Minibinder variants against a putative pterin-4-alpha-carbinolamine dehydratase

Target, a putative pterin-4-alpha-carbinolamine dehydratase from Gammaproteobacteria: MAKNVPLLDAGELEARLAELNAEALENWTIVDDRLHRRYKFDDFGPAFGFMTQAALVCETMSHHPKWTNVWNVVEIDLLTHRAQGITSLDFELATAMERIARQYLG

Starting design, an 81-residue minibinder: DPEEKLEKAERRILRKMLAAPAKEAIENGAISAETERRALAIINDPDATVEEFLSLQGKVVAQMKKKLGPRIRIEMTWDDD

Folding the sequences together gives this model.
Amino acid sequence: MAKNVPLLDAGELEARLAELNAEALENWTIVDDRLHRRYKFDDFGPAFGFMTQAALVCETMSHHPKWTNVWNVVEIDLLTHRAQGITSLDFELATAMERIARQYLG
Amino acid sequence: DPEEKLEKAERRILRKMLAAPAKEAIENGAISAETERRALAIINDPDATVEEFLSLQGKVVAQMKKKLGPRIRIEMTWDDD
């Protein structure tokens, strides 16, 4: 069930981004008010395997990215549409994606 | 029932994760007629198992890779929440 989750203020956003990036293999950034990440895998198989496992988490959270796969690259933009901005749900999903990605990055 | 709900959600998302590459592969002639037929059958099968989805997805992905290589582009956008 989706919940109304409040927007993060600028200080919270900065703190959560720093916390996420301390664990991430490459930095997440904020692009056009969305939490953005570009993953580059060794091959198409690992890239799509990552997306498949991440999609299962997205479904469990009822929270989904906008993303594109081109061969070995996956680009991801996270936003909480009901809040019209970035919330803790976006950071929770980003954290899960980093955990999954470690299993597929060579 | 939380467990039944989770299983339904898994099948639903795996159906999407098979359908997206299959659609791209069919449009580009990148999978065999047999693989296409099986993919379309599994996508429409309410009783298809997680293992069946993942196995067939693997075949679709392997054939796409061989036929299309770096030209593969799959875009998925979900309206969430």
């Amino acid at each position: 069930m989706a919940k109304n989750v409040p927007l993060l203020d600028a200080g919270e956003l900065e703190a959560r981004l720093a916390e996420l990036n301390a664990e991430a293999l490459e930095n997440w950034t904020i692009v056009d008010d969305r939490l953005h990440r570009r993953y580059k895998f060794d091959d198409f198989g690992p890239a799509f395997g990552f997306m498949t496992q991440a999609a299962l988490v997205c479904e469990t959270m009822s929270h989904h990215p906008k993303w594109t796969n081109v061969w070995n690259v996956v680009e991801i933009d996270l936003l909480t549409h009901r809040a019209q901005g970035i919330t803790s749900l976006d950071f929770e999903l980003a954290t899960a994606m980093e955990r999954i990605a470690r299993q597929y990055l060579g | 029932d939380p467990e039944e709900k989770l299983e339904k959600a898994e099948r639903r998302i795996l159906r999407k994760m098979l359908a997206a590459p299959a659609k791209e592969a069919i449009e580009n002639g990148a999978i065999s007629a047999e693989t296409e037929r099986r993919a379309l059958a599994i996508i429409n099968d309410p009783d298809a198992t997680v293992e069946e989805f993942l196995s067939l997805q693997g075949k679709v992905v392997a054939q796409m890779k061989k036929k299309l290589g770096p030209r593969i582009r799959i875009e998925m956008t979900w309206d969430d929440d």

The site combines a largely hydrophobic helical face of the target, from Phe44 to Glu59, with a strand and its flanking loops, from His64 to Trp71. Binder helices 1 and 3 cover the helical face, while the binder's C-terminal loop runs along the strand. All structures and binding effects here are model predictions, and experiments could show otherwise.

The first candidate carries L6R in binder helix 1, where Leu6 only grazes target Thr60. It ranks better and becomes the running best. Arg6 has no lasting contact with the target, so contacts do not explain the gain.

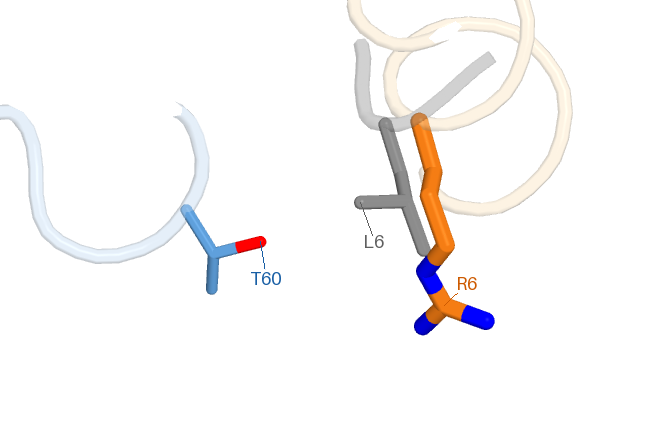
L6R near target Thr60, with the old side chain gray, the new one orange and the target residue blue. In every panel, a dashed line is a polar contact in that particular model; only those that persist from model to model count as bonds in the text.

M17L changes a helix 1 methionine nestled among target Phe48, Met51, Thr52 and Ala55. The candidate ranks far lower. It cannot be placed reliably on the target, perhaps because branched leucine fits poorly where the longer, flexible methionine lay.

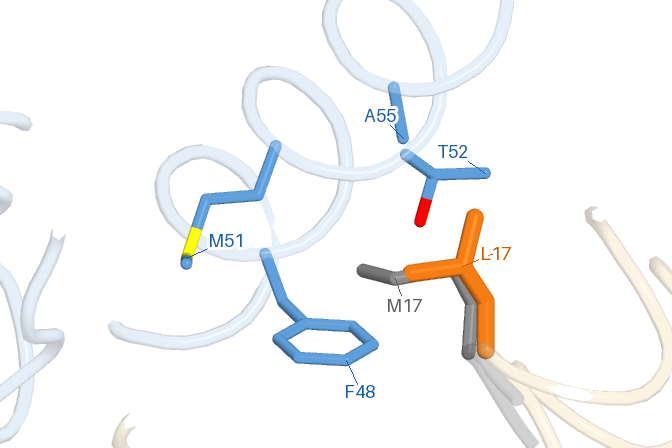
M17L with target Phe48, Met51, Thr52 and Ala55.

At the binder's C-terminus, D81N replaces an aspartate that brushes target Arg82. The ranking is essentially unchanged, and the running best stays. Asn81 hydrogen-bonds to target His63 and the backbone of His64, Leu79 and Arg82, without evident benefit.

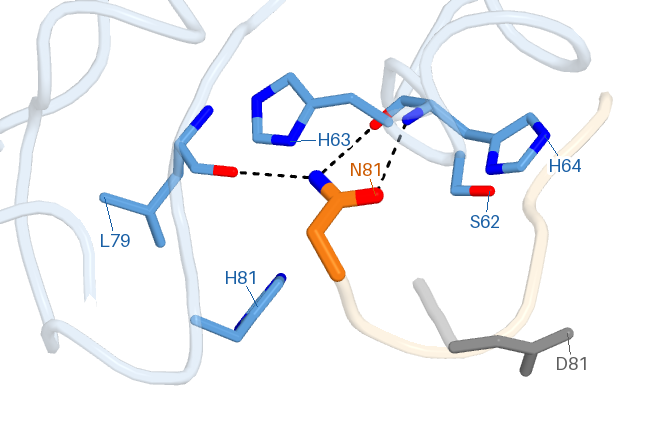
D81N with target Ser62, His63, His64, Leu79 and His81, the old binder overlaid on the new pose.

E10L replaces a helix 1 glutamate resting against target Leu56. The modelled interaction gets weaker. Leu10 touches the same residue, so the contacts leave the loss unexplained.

══════════════════════════════

* Directions
Everything above from the line containing "Target, a putative" down to the line containing "structure tokens, strides" should be copied exactly, both end lines included, and nothing else.

* Solved problem
Target, a putative pterin-4-alpha-carbinolamine dehydratase from Gammaproteobacteria: MAKNVPLLDAGELEARLAELNAEALENWTIVDDRLHRRYKFDDFGPAFGFMTQAALVCETMSHHPKWTNVWNVVEIDLLTHRAQGITSLDFELATAMERIARQYLG

Starting design, an 81-residue minibinder: DPEEKLEKAERRILRKMLAAPAKEAIENGAISAETERRALAIINDPDATVEEFLSLQGKVVAQMKKKLGPRIRIEMTWDDD

Folding the sequences together gives this model.
Amino acid sequence: MAKNVPLLDAGELEARLAELNAEALENWTIVDDRLHRRYKFDDFGPAFGFMTQAALVCETMSHHPKWTNVWNVVEIDLLTHRAQGITSLDFELATAMERIARQYLG
Amino acid sequence: DPEEKLEKAERRILRKMLAAPAKEAIENGAISAETERRALAIINDPDATVEEFLSLQGKVVAQMKKKLGPRIRIEMTWDDD
């Protein structure tokens, strides 16, 4: 069930981004008010395997990215549409994606 | 029932994760007629198992890779929440 989750203020956003990036293999950034990440895998198989496992988490959270796969690259933009901005749900999903990605990055 | 709900959600998302590459592969002639037929059958099968989805997805992905290589582009956008 989706919940109304409040927007993060600028200080919270900065703190959560720093916390996420301390664990991430490459930095997440904020692009056009969305939490953005570009993953580059060794091959198409690992890239799509990552997306498949991440999609299962997205479904469990009822929270989904906008993303594109081109061969070995996956680009991801996270936003909480009901809040019209970035919330803790976006950071929770980003954290899960980093955990999954470690299993597929060579 | 939380467990039944989770299983339904898994099948639903795996159906999407098979359908997206299959659609791209069919449009580009990148999978065999047999693989296409099986993919379309599994996508429409309410009783298809997680293992069946993942196995067939693997075949679709392997054939796409061989036929299309770096030209593969799959875009998925979900309206969430």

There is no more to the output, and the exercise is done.